今天的太阳走得特别慢,它在空中踱步,故意把白天拉得很长,原来它也在观赏斗牛竞技。它把它的叫好声揉在阳光中,撒在斗牛士的脸上,令他们光彩夺目。

直到九点,伊比利亚半岛上空的这盘太阳才踏上西行的路,把山峦草木小溪屋宇带走,把斗牛场上的深红浅红粉红带走。天幕缓缓闭合,黑夜来到龙达。

我们被丢给夜色中依然热闹着的龙达。街道上霓虹灯、装饰灯、广告灯、探照灯把夜的黑赶走了。龙达的大街成了人行的步道,斗牛场里的鼎沸被移到了斗牛场外,我们再一次感受到西班牙人的热情和豪放。

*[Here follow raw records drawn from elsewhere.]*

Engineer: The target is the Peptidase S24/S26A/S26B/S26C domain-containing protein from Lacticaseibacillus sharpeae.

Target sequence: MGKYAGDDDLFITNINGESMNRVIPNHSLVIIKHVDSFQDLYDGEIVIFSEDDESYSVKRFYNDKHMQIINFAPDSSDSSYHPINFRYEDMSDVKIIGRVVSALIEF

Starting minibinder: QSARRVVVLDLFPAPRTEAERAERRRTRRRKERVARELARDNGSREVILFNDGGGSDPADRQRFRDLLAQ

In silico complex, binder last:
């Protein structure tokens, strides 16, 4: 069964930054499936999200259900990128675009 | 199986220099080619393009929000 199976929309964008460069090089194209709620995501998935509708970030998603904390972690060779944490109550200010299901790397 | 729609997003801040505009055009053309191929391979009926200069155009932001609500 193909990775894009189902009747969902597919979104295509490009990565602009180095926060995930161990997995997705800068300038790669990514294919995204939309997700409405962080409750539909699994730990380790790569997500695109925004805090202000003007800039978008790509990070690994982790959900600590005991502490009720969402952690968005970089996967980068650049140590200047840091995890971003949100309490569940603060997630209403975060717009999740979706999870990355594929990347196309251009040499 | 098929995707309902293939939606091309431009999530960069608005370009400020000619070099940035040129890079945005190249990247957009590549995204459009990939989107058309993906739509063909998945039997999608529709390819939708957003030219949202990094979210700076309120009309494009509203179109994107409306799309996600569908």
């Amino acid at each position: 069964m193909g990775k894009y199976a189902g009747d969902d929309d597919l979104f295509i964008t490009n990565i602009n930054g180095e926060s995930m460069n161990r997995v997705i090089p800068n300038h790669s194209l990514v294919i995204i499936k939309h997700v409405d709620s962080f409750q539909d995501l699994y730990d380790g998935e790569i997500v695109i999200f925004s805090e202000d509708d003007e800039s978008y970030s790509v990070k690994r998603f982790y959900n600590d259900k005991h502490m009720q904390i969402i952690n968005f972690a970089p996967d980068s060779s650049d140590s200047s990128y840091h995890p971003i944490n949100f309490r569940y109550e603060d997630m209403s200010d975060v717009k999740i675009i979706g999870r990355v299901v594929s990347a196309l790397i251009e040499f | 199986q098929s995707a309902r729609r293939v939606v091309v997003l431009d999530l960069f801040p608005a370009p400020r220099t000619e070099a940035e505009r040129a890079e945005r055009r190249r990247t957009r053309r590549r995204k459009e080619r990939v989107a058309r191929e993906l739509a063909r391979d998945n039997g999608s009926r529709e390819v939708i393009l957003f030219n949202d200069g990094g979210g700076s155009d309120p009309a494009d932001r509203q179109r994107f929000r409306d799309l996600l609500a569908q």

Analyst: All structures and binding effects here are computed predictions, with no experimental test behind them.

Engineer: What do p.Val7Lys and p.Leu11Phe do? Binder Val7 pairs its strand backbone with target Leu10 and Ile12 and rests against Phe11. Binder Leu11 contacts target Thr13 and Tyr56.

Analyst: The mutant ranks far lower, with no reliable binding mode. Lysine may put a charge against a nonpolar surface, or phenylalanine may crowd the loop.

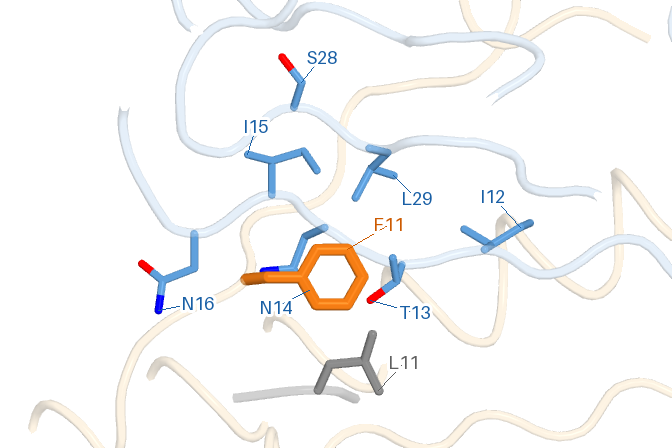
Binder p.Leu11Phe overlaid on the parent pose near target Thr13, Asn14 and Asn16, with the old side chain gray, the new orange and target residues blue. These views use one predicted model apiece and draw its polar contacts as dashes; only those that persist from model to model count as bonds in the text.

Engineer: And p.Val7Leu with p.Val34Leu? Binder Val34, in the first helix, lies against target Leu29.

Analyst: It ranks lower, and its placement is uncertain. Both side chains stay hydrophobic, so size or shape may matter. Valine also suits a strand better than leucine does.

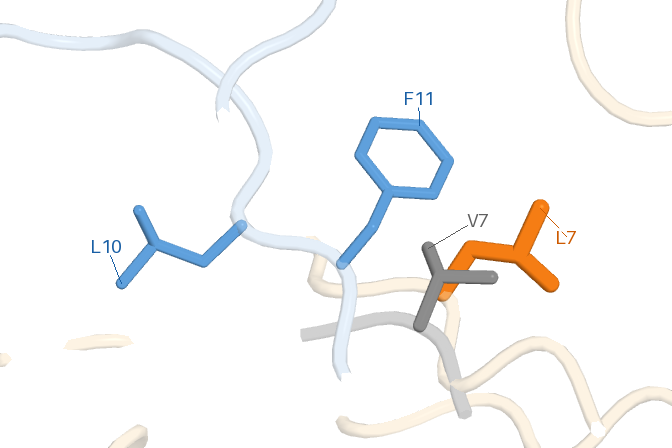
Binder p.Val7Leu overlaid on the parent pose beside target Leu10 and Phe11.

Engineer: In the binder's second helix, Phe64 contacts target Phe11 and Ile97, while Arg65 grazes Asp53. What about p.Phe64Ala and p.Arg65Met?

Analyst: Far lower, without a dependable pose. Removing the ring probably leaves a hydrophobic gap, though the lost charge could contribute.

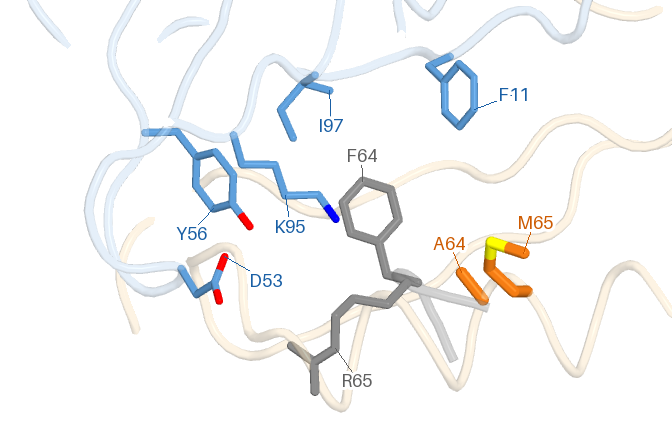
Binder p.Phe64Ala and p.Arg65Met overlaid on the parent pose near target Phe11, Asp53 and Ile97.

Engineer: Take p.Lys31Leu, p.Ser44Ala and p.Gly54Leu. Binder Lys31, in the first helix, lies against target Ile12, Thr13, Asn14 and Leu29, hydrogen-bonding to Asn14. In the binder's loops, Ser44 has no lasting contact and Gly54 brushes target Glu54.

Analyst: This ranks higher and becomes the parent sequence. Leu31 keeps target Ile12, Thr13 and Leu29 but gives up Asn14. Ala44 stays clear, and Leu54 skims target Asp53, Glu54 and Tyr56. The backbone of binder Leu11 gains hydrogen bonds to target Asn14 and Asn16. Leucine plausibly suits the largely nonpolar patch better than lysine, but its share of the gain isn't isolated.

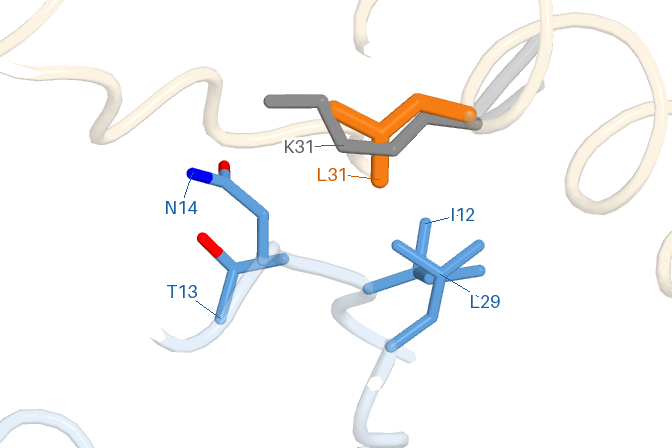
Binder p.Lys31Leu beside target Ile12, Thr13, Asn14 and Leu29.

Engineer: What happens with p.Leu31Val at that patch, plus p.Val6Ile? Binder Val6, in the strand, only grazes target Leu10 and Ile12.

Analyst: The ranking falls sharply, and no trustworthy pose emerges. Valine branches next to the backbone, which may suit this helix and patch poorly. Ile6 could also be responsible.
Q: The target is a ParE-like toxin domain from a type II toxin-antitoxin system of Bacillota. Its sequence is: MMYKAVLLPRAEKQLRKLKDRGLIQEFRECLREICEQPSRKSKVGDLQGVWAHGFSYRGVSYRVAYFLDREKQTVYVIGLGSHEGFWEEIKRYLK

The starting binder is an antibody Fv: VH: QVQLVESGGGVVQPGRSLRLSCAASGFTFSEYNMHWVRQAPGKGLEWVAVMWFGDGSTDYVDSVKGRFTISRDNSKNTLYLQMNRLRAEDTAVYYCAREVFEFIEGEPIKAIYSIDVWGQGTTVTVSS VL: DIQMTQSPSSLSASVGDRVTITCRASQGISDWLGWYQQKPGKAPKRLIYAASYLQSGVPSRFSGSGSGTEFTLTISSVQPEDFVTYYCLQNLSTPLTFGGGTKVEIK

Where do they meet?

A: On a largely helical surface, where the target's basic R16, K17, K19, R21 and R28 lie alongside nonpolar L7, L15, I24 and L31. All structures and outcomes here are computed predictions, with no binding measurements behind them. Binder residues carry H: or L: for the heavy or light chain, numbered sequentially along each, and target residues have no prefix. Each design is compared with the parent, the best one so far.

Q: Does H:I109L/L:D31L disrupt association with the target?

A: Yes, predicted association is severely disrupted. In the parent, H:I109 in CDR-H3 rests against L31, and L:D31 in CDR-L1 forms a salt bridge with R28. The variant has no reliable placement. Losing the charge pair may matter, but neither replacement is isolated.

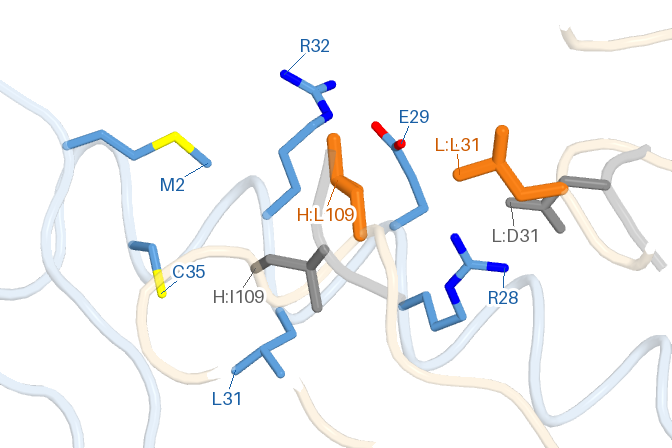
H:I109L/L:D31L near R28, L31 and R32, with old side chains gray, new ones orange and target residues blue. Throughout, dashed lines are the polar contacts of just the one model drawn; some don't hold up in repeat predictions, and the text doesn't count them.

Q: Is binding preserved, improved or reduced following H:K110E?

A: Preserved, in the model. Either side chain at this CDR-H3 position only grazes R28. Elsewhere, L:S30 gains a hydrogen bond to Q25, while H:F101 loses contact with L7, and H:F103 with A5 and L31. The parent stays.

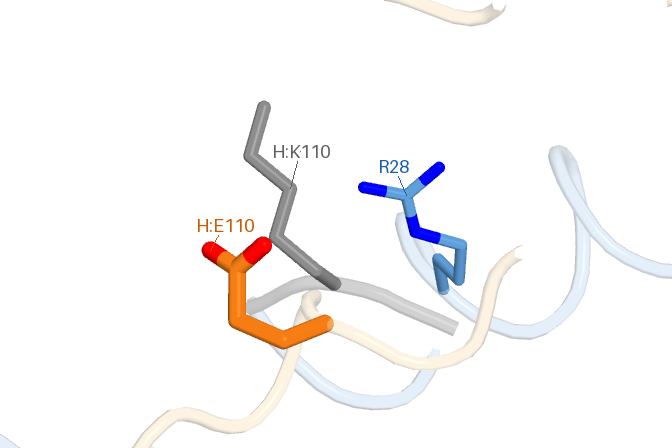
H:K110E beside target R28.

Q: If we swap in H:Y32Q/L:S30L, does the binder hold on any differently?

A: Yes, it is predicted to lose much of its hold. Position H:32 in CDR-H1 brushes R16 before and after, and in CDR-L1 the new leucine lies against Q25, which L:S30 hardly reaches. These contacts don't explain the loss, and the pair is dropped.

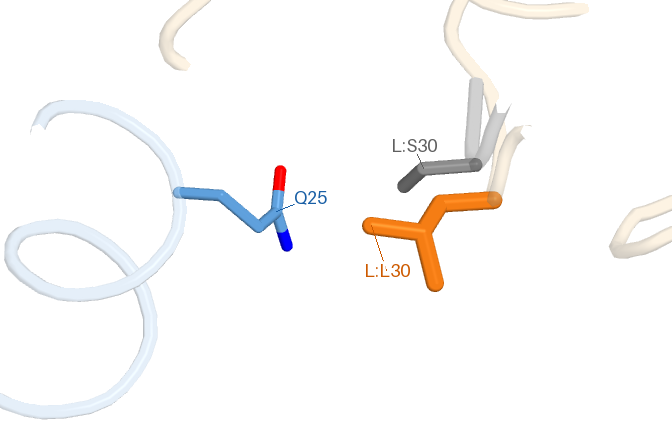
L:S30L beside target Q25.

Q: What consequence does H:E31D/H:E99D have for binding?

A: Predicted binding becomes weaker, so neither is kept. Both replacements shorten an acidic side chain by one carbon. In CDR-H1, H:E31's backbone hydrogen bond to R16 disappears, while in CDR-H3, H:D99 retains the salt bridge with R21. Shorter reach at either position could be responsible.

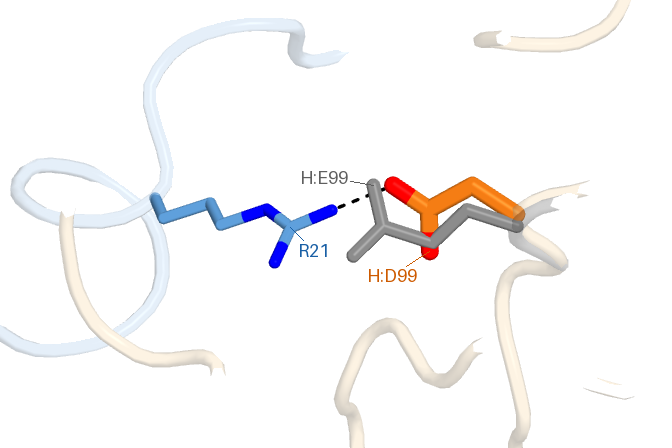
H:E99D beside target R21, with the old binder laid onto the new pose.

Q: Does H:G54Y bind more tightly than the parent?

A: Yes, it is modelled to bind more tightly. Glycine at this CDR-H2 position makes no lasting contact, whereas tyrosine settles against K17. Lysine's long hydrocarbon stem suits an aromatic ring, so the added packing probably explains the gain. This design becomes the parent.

在去Bus站的路上,我与阿赛利娅讨论了斗牛这项传统活动的争议性。来西班牙之前朋友就要我去看西班牙斗牛。他们说这是人活在这个星球上必看的一个节目。在他们列出的十大必看节目中,西班牙斗牛排列第三。他们还要我抓紧时间去看,因为说不定哪一天西班牙会废除斗牛。会吗?我以会和不会,不偏不倚的中性态度问阿赛利娅。阿赛利亚断然回答不可能。她说,你看西班牙国旗的颜色,再看斗牛士手里布莱卡颜色(我当时一点没有想把这两种性质截然不同的物品进行比较。),你就知道,它们是一体的,取消布莱卡,国旗就得变颜色,这可能吗?阿赛利娅说这些话的时候,语气剧烈,短促,反对废除斗牛的意念呼之欲出。我一直把竞技场上的斗牛看成是文明社会的野蛮举动,还一直以为这种竞技是专供男性看的。特别是当我亲眼目睹一股股鲜红的血从牛背上飙出,我的这种想法更加强烈。想不到我心目中可敬的阿赛利娅还是这项竞技的拥𨀂。刚才还把“上善若水”的称号给了阿赛利娅,现在不免打了折扣。水中也有浊流,瑕不掩瑜,我心中的自己竭力替阿赛利娅说项。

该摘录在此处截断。